As the Chancellor described in an opinion column published in Monday’s Daily News, the University is taking the following additional steps to protect and sustain undocumented students:
- • If SCOTUS rules that the Trump administration can legally terminate DACA, advocates expect that those with DACA status would continue to be protected until their authorization expires. CUNY is therefore advising students to renew their DACA status now. CUNY Citizenship Now!, the nation’s largest university legal assistance program, can provide free assistance with DACA status renewals. To cover the renewal fees, CUNY has secured $25,000 from an anonymous donor.
- • Chancellor Matos Rodríguez has directed CUNY college presidents to appoint two Immigrant Student Success liaisons per campus, to ensure the needs of undocumented students are being met and they know the full range of services that are available to them.
- • Undocumented students will continue to be eligible to receive financial aid from the state under the New York State José Peralta DREAM Act. The groundbreaking law, enacted last year by Gov. Andrew Cuomo and the state Legislature, was named for the late New York state senator and Queens College alumnus.
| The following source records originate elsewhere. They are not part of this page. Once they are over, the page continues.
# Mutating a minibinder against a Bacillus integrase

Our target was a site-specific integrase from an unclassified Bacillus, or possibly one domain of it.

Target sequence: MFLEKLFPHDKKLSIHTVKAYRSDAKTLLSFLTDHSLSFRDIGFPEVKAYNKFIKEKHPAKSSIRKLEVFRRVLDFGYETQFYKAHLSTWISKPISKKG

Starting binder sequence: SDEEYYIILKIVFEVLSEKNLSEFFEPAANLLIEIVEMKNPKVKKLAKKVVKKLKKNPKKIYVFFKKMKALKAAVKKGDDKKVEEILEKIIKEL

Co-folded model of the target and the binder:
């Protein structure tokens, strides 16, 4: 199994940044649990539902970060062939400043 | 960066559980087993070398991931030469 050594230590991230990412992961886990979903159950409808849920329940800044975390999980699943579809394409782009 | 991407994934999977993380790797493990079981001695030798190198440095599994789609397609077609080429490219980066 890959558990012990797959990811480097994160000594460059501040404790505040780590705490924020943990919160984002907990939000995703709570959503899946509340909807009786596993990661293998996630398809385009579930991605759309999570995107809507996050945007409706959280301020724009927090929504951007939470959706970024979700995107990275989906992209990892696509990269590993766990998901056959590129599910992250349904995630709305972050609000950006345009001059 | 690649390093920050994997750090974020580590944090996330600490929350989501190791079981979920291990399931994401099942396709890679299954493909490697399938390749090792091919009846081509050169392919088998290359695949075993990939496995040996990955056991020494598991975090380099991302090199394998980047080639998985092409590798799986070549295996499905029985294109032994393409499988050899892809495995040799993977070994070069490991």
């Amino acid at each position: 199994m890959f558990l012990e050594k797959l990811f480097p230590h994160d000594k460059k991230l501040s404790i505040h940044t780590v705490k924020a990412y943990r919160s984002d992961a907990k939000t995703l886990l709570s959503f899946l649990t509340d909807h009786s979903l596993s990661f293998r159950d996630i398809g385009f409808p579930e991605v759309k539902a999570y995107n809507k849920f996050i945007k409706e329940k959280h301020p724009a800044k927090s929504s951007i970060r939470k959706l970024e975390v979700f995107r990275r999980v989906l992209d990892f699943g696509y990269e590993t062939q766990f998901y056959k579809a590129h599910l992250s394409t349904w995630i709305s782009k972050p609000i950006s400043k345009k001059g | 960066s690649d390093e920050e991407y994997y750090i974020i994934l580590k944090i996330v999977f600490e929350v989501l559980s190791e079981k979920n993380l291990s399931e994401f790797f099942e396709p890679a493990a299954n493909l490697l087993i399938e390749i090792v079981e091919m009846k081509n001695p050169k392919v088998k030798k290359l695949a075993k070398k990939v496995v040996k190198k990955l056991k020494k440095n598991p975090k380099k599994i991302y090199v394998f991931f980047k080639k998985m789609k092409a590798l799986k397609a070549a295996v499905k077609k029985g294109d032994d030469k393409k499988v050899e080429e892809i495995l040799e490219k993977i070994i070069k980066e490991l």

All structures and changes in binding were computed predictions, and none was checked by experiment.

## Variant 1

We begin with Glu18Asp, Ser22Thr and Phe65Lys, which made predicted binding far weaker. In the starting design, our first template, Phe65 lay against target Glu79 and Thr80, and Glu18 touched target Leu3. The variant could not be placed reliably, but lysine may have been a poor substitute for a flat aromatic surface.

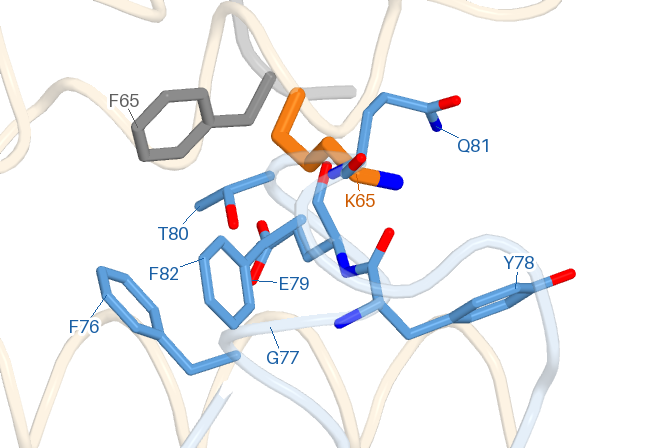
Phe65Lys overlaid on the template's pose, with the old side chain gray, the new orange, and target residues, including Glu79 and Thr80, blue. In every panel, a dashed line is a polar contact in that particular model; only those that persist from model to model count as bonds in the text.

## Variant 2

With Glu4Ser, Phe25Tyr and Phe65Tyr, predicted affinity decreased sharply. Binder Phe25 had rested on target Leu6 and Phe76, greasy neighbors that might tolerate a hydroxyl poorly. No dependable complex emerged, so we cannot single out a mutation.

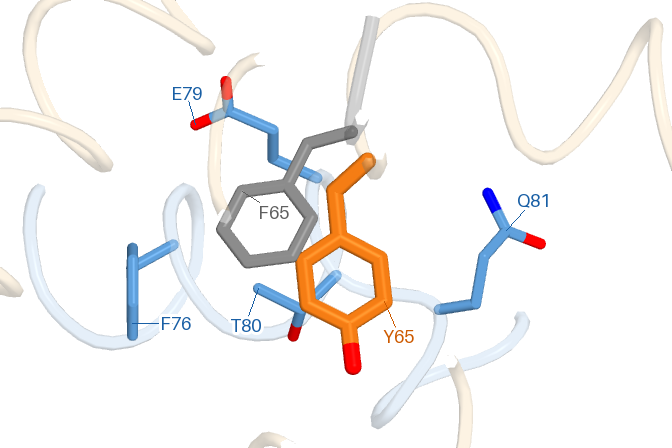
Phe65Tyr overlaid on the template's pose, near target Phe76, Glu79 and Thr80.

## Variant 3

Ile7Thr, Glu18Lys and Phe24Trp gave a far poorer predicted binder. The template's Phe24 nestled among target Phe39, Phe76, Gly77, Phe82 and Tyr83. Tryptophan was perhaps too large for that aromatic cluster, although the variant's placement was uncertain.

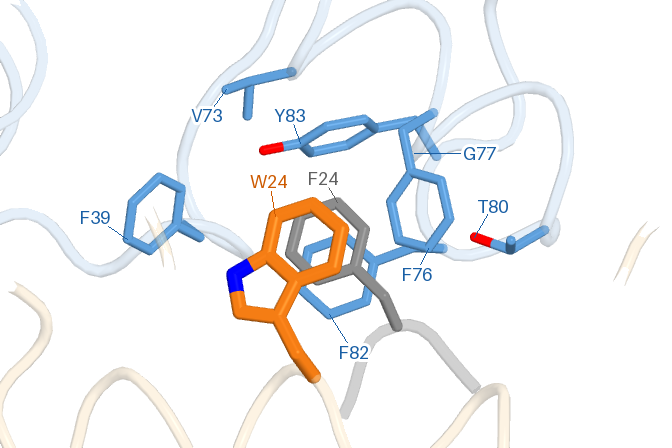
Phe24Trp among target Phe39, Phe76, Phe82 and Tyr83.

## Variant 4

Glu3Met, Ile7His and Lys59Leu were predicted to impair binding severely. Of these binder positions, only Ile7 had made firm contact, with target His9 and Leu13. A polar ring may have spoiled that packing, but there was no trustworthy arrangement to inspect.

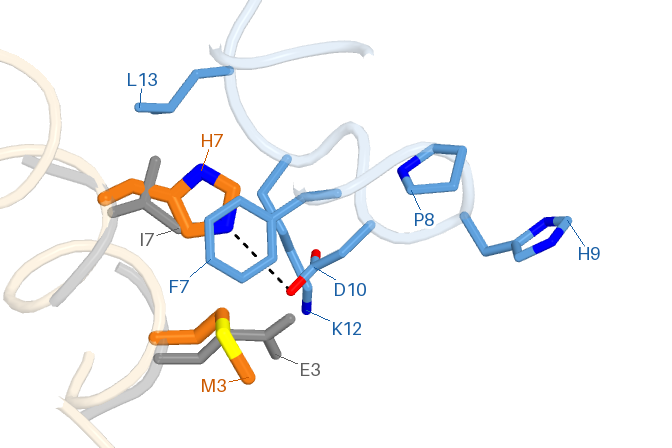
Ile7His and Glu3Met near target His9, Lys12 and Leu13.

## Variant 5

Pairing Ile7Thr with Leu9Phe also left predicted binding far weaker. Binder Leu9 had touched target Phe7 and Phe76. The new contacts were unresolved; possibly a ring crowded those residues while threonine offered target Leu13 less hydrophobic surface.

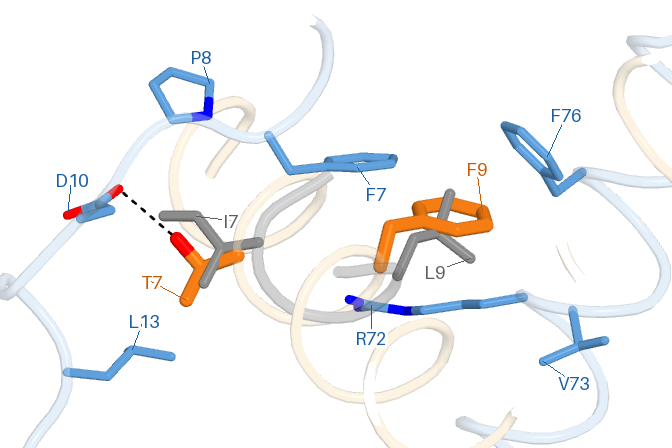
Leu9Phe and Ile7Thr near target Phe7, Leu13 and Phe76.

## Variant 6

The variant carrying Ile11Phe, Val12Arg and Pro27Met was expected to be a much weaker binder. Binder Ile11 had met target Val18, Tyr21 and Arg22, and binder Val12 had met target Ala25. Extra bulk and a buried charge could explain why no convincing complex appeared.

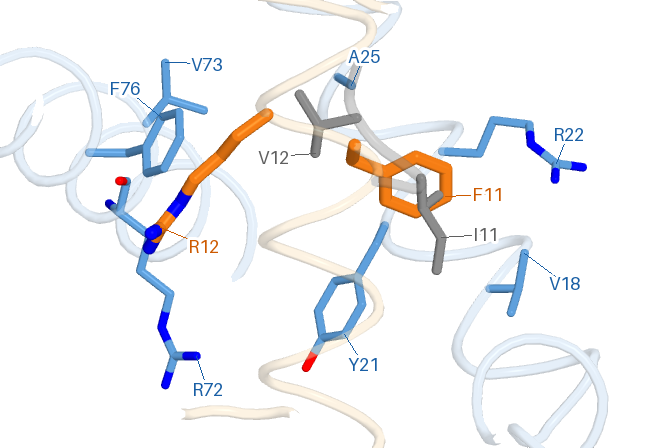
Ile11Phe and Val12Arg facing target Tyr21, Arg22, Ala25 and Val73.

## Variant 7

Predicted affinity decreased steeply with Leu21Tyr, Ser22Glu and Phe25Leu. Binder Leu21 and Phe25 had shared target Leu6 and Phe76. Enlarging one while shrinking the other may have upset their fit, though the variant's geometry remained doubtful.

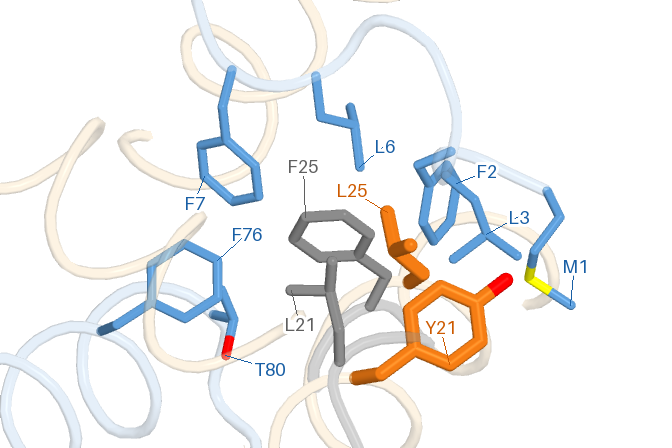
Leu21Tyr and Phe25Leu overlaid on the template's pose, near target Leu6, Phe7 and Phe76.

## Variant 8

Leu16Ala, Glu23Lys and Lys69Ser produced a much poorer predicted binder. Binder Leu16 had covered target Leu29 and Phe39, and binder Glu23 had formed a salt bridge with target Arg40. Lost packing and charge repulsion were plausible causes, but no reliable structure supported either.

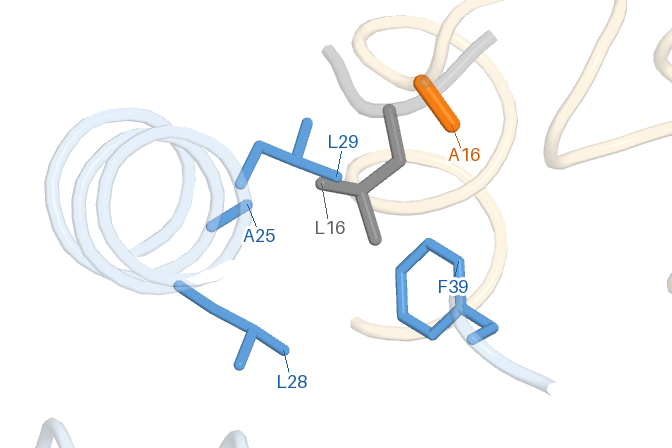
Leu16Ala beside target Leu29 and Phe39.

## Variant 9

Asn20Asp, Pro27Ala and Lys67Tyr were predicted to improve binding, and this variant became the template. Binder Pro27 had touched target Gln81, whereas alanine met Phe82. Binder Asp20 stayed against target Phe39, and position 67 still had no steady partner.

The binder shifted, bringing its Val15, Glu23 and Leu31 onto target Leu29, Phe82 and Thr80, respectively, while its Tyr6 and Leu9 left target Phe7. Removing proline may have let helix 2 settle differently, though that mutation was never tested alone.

CUNY is also well represented in the U.S. Supreme Court’s upcoming decision on the legality of DACA, with five current and former students serving as co-plaintiffs in the consolidated cases that are before the court.
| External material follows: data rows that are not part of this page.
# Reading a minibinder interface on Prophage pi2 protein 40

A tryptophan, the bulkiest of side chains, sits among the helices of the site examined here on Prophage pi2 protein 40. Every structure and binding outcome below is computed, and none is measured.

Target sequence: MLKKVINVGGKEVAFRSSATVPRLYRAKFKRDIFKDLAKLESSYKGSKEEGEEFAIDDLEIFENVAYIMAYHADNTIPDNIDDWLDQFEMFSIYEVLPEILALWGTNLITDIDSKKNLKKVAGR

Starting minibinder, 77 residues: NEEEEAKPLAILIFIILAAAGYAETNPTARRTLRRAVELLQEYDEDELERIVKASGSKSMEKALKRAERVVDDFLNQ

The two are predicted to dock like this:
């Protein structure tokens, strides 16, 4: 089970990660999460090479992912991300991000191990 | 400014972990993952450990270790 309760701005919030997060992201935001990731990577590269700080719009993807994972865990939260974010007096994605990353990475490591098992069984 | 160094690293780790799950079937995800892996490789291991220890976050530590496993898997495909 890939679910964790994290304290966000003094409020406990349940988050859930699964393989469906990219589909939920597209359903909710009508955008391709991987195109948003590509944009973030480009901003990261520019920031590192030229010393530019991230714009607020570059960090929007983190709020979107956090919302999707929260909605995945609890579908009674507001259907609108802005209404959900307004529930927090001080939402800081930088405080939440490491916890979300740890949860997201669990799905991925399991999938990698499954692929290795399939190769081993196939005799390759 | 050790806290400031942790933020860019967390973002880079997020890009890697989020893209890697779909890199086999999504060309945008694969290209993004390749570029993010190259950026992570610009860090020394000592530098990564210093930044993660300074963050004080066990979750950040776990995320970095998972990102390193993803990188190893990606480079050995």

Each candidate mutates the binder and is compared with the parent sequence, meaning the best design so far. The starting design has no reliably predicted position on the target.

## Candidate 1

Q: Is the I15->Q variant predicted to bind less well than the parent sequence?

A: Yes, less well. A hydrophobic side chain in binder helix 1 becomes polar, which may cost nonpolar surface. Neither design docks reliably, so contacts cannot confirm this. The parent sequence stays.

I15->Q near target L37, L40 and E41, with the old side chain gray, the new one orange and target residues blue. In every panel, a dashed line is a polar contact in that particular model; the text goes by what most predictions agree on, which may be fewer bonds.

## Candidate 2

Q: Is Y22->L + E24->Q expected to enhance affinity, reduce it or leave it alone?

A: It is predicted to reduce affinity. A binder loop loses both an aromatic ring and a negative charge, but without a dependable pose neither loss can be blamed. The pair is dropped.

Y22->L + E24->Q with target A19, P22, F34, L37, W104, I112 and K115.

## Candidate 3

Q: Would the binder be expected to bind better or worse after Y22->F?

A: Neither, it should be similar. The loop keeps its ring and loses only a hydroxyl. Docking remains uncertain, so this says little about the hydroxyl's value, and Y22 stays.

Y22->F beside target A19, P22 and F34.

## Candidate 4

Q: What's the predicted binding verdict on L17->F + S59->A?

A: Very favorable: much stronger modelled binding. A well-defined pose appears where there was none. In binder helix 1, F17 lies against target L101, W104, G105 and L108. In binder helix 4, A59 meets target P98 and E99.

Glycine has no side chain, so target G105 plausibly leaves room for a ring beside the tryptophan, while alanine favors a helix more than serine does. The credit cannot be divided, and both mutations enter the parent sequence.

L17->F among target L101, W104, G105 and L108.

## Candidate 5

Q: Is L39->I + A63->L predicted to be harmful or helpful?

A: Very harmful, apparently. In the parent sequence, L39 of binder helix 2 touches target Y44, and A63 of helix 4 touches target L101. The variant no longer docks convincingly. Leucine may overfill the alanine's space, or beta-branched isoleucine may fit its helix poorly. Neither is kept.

Two-time CUNY graduate Antonio Alarcón, along with current CUNY School of Law student Carlos Vargas, Hunter College graduate Carolina Fung Feng and two other former CUNY students, are co-plaintiffs. Their futures – along with those of nearly 700,000 other DACA participants nationwide – hang in the balance.
Alarcón, who graduated from LaGuardia Community College in 2015 and Queens College in 2019, will deliver the keynote address at LaGuardia’s virtual commencement celebration on June 16.
After moving from Mexico to New York with his family when he was 10, Alarcón thrived in city public schools. He later found a home at CUNY, which has long offered a welcoming and supportive environment for undocumented students.
“I want to talk about hope,” Alarcón says of his remarks, “so that students know they have to fight for what they believe in.”
• • • •
The City University of New York is the nation’s largest urban public university, a transformative engine of social mobility that is a critical component of the lifeblood of New York City. Founded in 1847 as the nation’s first free public institution of higher education, CUNY today has seven community colleges, 11 senior colleges and seven graduate or professional institutions spread across New York City’s five boroughs, serving 500,000 students of all ages and awarding 55,000 degrees each year. CUNY’s mix of quality and affordability propels almost six times as many low-income students into the middle class and beyond as all the Ivy League colleges combined. More than 80 percent of the University’s graduates stay in New York, contributing to all aspects of the city’s economic, civic and cultural life and diversifying the city’s workforce in every sector. CUNY’s graduates and faculty have received many prestigious honors, including 13 Nobel Prizes and 26 MacArthur “Genius” Grants. The University’s historic mission continues to this day: provide a first-rate public education to all students, regardless of means or background.